Now, what explanation do creationists have for this pattern observed in the rocks? Faunal zonation isn't going to save them, since modern corals are found above dinosaurs! Differential of escape? Do tell me all about how corals can outrun clams and stromatolites to escape rising floodwaters! Hydrological sorting? Right! Big rocky corals get pulled to the top, while small clams sit with the dinosaurs.
And yet, the fossil record is full of examples of sorting that creationists can't explain but which they continues to ignore. Until creationism can start dealing with the flaws present in its 'theory', then it has no claim to being an alternative suitable for classrooms.

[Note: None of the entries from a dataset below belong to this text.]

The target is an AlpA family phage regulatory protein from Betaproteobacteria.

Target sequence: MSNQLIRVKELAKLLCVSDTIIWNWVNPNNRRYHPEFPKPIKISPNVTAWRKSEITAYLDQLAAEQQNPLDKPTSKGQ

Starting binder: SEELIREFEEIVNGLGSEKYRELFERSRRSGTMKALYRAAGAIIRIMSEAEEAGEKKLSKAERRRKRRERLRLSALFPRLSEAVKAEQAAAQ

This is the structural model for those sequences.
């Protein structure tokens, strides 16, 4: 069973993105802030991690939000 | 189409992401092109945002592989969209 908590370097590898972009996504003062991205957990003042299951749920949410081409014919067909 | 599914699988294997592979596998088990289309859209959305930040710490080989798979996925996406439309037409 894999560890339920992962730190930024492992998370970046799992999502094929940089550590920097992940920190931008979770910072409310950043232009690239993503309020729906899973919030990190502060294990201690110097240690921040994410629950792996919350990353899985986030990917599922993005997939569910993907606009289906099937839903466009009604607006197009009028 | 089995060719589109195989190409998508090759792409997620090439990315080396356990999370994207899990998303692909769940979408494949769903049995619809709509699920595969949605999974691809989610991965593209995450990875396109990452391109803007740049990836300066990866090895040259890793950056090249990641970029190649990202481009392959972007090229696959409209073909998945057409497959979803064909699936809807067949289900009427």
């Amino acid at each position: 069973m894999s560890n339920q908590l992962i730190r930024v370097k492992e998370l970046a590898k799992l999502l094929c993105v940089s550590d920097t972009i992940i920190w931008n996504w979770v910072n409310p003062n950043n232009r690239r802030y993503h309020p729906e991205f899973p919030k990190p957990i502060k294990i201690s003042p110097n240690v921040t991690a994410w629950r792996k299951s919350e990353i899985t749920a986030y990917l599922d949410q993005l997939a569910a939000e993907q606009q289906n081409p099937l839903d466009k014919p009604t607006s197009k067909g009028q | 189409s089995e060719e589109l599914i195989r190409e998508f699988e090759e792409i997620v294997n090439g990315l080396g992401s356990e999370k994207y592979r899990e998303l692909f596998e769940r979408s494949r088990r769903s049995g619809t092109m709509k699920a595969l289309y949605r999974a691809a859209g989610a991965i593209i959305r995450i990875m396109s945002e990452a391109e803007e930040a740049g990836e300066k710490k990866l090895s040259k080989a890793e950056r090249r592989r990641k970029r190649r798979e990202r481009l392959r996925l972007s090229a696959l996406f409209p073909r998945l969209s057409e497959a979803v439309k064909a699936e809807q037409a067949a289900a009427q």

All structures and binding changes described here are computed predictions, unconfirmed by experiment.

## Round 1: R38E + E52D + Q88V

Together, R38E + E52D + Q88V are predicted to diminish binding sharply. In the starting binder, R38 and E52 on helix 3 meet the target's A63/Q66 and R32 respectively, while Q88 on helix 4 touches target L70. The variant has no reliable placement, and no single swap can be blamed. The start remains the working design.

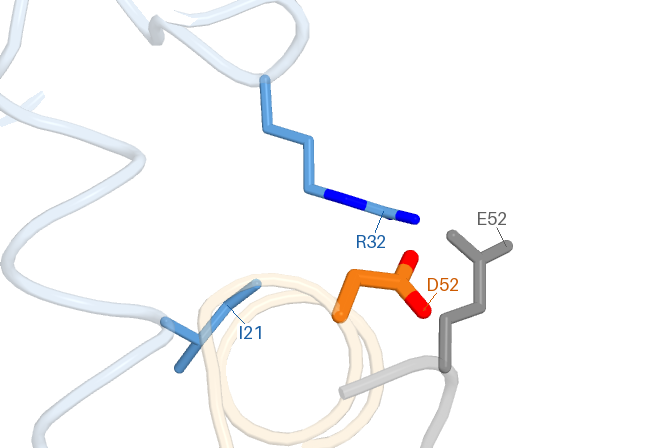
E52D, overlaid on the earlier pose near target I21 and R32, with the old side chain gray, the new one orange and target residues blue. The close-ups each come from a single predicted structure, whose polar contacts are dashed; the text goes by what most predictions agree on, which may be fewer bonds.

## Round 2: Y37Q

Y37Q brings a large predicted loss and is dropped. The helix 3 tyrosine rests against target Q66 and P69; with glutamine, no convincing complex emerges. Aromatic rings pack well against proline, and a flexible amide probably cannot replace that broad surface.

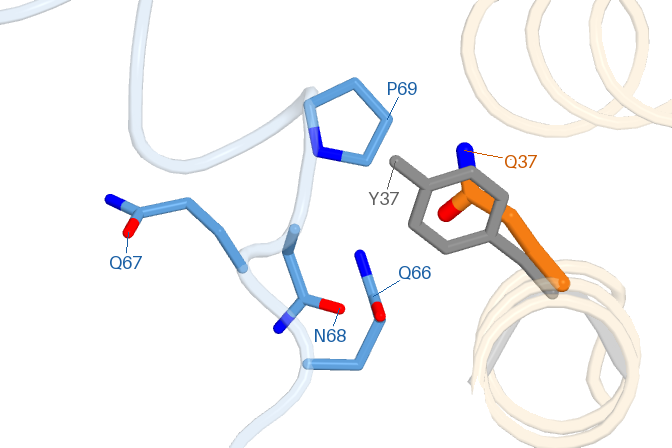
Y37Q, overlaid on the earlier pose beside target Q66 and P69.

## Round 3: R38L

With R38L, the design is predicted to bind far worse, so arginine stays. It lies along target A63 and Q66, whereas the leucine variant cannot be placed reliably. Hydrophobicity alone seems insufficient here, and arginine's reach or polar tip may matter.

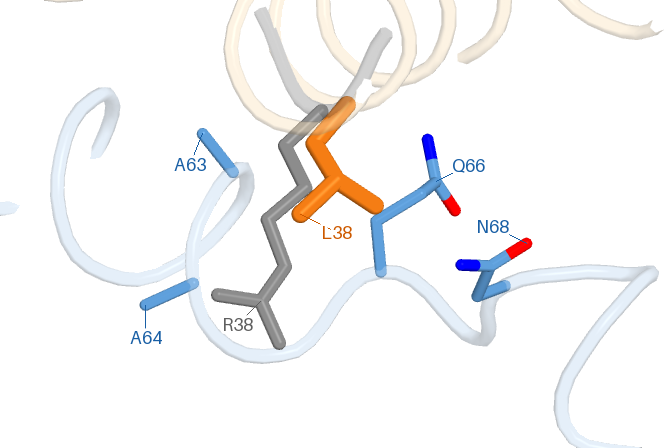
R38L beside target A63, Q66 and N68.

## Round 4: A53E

It would also be beneficial if students were taught the difference between 'normal (operational) science' and 'historical (or origins) science.'
How typical of the intellectually bankrupt - if the facts don't support my position, I'll redefine the terms until they do. Science is science, there are no different flavours to play with till your own pet theory is validated.
Normal (operational) science deals only with repeatable observable processes in the present, while origins science helps us to make educated guesses about origins in the past.
Sorry, there's no difference. Historical sciences operate just like all other sciences, by looking at evidence, deriving conclusions and comparing those conclusions to more evidence.
Keep in mind that what Mr Ham wants you to believe is that non-operational science includes all police forensics, all history and any attempt by anyone to determine a past event. Did the sun rise this morning? I didn't see it, so all I can offer is an educated guess, quite different from an operational science, in Mr Ham's world! But then, why should seeing it be any different? We know that human memory is fallible, so any past event becomes a historical (origins) science. But wait, isn't that absolutely everything?
Operational science has indeed been very successful in understanding the world, and has led to many improvements in the quality of life, e.g. putting men on the moon and curing diseases.
A lot of the curing of diseases has been the direct result of our understanding of evolution. Indeed, all of modern biology rests on evolution's back and anything derived from biology is based on evolution, the most successful theory biology has.
Creationism, on the other hand, has given us nothing, other than the 'theory' that oak trees can run faster than tree ferns.
In contrast, evolution is a speculation about the unobservable and unrepeatable past.
Actually, evolution is observed in real time, and common descent is observed by it's effects.
Thus it comes under origins science.
And creationism comes under outright nonsense. And since it contradicts so much evidence it can't be science. Science has been successful in describing the world and making it possible for technological advances to lift humanity from the Dark Ages. What a shame that there are still insane demagogues who want to drag us back into a world of fear, ignorance and superstition. By the way, Mr Ham, it doesn't matter how many times you say it, evolution isn't speculation. It's both a fact and a theory.
Such a position would provide true academic freedom in a public education system that currently and exclusively indoctrinates young people in the worldview of evolution.
Ah, Academic Freedom. Of course freedom is just fine as long as it pushes the fundamentalist viewpoint. Anything else is repression. Oddly there doesn't seem to be a groundswell of opinion from school teachers wanting to wind the clocks back 200 years. I wonder why!